>>>

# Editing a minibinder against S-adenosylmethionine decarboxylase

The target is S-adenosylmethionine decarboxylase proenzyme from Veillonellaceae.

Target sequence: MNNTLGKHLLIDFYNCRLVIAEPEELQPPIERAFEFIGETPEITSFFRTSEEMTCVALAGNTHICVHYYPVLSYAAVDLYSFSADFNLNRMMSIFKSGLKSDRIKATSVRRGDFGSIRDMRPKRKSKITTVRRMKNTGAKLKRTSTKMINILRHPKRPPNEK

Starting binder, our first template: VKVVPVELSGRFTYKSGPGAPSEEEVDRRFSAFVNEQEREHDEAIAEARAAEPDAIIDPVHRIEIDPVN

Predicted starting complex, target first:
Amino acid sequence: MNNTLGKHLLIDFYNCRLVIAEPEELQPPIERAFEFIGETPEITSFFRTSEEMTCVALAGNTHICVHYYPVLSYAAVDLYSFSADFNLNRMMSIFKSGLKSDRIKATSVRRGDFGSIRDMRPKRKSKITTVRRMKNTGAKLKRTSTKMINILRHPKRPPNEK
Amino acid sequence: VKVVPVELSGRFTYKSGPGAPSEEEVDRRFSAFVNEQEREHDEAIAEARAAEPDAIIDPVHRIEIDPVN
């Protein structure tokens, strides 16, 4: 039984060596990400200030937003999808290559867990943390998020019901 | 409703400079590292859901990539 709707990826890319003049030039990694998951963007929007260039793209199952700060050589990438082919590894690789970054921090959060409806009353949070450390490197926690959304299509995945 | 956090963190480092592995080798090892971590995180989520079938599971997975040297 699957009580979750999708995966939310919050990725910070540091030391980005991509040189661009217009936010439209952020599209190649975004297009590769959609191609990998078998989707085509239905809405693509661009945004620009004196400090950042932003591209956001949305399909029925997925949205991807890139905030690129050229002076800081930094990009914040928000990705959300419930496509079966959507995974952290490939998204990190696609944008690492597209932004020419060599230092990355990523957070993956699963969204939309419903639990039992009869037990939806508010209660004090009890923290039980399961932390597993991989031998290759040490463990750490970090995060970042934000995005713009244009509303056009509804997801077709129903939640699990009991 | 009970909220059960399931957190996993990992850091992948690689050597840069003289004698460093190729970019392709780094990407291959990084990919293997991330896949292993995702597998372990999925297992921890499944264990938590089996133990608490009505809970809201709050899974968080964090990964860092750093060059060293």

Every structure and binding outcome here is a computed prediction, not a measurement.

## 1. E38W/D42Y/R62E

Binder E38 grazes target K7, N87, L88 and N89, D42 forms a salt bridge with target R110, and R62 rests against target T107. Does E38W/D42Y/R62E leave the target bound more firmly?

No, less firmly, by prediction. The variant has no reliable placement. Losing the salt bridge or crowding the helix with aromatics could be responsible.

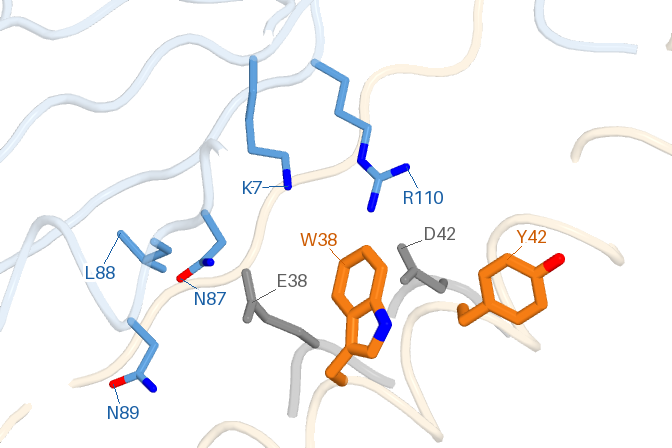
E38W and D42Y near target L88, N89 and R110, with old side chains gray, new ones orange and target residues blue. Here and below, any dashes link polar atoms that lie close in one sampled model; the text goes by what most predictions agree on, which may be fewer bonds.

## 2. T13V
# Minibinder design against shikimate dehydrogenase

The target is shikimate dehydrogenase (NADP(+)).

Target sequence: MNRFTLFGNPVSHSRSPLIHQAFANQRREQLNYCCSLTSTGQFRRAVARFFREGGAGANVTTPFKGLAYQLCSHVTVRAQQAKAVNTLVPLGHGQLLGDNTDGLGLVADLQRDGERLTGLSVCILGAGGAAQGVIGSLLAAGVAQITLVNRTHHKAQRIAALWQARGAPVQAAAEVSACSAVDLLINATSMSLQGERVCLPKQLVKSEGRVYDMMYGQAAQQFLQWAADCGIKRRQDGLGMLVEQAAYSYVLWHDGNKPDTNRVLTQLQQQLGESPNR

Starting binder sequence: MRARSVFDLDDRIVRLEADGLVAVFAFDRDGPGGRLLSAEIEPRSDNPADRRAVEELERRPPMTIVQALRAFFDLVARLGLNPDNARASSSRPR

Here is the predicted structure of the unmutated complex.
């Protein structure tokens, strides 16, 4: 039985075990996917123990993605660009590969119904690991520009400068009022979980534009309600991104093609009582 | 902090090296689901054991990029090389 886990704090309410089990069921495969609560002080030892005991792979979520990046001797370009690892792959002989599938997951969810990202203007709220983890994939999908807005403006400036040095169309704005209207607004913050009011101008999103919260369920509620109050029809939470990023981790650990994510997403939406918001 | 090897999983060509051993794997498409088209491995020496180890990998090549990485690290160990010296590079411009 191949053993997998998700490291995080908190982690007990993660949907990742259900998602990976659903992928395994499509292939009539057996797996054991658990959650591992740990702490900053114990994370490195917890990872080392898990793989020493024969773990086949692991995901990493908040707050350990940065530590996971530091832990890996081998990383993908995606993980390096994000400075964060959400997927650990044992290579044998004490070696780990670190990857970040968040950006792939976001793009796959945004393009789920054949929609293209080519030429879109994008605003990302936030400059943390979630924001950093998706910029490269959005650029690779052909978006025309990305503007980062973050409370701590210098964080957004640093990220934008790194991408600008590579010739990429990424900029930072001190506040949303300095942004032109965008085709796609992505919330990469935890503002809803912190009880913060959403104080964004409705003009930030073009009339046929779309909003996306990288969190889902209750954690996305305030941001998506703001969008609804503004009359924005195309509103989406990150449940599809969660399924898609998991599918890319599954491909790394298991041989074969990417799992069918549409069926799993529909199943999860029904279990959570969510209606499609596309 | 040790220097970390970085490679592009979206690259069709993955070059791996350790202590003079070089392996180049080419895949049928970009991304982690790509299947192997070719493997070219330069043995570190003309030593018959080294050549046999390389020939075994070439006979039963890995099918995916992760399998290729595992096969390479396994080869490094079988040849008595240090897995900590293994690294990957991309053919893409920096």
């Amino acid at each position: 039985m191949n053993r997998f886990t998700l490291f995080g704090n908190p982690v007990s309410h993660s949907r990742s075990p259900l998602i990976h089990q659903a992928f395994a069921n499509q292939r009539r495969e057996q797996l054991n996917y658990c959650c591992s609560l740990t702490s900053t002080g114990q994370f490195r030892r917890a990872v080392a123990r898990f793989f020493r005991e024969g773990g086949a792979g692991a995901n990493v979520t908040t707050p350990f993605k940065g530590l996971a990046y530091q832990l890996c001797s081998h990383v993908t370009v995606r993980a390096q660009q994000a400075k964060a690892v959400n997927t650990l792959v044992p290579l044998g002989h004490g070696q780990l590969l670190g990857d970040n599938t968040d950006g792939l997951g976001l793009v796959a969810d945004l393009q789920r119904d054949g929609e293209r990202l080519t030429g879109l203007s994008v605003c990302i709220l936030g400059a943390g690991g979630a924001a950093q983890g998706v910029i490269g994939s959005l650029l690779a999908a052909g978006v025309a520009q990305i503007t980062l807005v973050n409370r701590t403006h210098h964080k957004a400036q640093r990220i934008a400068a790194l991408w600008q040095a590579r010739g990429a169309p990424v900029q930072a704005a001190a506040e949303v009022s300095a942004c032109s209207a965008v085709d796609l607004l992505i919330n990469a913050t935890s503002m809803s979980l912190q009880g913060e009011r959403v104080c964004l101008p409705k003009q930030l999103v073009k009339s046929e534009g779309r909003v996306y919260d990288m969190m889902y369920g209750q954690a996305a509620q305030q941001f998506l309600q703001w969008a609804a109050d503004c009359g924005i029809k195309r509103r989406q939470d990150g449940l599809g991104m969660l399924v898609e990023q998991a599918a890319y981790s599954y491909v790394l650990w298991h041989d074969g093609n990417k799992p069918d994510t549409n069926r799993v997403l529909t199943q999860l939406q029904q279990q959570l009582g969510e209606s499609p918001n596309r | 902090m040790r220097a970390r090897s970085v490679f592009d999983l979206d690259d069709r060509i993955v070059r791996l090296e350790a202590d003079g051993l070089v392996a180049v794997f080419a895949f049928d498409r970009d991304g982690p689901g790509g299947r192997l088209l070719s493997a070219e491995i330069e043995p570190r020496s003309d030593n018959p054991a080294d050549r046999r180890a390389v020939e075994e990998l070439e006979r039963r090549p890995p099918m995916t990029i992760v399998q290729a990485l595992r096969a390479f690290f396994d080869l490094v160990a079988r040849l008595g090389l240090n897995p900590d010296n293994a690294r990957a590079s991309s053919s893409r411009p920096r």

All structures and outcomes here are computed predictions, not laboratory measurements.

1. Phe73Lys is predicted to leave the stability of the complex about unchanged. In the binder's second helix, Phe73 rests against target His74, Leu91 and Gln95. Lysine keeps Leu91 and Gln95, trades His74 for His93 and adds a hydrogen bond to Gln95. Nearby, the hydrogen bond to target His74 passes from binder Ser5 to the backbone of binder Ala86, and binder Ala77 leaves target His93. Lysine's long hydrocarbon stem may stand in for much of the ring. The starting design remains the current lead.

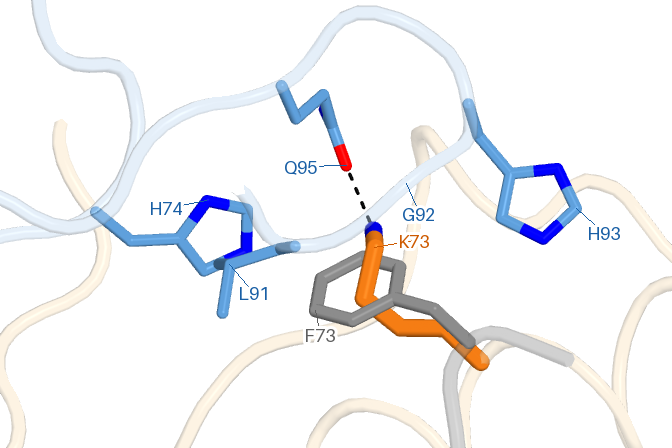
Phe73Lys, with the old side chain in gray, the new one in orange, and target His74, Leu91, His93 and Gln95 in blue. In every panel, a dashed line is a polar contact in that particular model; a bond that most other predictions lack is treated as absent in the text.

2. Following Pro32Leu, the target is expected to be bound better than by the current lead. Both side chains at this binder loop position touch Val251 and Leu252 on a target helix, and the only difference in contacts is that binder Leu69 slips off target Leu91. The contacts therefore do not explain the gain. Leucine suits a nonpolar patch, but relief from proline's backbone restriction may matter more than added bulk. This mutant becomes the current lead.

<<<

▸ **WHAT YOU SHOULD DO**:
All that belongs in the answer is the run of lines above from the line containing "## 1. E38W/D42Y/R62E" through the line containing "Binder E38 grazes", exactly as written.

▸ **EXPECTED ANSWER**:
## 1. E38W/D42Y/R62E

Binder E38 grazes target K7, N87, L88 and N89, D42 forms a salt bridge with target R110, and R62 rests against target T107. Does E38W/D42Y/R62E leave the target bound more firmly?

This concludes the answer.